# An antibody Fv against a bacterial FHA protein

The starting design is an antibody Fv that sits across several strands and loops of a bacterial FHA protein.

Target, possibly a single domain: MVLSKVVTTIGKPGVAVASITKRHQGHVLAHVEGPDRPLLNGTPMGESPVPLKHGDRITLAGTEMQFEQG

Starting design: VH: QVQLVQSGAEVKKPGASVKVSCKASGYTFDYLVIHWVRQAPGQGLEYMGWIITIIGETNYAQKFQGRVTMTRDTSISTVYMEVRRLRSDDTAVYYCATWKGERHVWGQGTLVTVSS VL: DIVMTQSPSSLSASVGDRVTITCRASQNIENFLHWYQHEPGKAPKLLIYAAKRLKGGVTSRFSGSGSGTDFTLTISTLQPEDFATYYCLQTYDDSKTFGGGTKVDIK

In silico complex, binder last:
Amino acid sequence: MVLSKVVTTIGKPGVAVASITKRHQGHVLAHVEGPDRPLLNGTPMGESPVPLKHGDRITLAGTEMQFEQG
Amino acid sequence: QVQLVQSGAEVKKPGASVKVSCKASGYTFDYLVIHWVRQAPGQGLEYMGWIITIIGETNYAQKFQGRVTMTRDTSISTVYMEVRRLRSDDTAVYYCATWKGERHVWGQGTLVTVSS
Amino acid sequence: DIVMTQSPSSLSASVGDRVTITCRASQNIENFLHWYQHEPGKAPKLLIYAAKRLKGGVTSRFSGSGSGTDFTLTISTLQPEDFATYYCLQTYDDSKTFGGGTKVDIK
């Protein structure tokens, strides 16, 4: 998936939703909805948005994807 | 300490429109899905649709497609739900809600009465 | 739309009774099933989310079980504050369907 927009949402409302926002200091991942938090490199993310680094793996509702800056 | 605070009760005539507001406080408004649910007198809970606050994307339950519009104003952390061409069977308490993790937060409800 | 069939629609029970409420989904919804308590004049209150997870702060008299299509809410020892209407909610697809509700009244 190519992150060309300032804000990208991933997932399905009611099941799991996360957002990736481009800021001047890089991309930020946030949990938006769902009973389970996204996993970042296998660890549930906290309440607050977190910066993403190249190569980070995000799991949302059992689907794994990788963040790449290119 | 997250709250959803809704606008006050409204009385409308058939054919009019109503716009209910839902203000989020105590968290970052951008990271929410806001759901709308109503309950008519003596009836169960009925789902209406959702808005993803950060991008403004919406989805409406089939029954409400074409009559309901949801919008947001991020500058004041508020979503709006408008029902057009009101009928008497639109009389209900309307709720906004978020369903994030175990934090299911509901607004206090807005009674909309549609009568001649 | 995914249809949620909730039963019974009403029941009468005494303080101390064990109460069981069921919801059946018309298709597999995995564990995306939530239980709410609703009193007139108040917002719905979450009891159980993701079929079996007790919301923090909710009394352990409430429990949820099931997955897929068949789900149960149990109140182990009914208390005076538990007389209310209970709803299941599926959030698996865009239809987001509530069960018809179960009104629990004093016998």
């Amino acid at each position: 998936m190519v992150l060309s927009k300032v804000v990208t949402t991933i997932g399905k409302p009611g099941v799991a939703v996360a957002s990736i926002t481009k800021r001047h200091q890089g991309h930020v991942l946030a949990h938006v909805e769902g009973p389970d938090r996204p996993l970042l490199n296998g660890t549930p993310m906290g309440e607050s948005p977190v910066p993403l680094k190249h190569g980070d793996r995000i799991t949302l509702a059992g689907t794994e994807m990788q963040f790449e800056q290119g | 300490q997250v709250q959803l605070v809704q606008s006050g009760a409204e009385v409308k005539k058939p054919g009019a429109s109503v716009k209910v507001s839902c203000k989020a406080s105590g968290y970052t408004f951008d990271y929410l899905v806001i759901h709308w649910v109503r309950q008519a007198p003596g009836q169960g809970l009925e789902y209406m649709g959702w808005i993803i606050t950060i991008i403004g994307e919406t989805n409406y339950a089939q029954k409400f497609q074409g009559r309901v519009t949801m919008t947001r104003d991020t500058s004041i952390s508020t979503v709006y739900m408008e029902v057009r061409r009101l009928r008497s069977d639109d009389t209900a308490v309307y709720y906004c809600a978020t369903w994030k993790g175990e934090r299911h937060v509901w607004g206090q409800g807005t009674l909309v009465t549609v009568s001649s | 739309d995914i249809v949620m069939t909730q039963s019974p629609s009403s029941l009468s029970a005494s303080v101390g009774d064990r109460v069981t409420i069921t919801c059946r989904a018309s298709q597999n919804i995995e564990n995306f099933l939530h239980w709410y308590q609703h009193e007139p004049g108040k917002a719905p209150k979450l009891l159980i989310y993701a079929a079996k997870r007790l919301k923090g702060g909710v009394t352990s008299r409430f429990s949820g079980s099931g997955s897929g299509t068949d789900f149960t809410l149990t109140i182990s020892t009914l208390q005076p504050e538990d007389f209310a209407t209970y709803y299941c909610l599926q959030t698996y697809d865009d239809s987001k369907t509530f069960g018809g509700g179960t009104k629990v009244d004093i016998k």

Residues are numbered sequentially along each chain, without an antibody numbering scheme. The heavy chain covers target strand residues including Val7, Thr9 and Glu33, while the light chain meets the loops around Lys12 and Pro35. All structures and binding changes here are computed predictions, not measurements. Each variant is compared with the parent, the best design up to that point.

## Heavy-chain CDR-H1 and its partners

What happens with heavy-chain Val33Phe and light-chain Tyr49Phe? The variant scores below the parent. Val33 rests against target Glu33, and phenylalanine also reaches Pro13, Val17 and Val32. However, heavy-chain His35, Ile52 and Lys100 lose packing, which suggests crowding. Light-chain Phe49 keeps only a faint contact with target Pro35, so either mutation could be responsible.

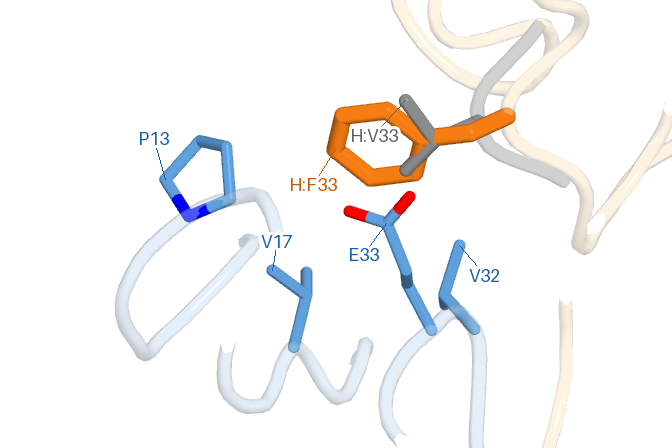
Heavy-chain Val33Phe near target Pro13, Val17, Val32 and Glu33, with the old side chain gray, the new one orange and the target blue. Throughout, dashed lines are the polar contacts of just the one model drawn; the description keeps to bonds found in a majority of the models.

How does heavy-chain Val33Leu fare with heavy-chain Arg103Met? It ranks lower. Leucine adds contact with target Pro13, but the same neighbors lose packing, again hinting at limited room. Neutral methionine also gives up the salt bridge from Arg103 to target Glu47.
□ □ □ □ □
> [Assignment]:
After identifying the lines above that contain "DIVMTQSPSSLSASVGDRVTITCRASQNIENFLHWYQHEPGKAPKLLIYAAKRLKGGVTSRFSGSGSGTDFTLTISTLQPEDFATYYCLQTYDDSKTFGGGTKVDIK", copy each one.

> [Response to this exercise]:
Starting design: VH: QVQLVQSGAEVKKPGASVKVSCKASGYTFDYLVIHWVRQAPGQGLEYMGWIITIIGETNYAQKFQGRVTMTRDTSISTVYMEVRRLRSDDTAVYYCATWKGERHVWGQGTLVTVSS VL: DIVMTQSPSSLSASVGDRVTITCRASQNIENFLHWYQHEPGKAPKLLIYAAKRLKGGVTSRFSGSGSGTDFTLTISTLQPEDFATYYCLQTYDDSKTFGGGTKVDIK
Amino acid sequence: DIVMTQSPSSLSASVGDRVTITCRASQNIENFLHWYQHEPGKAPKLLIYAAKRLKGGVTSRFSGSGSGTDFTLTISTLQPEDFATYYCLQTYDDSKTFGGGTKVDIK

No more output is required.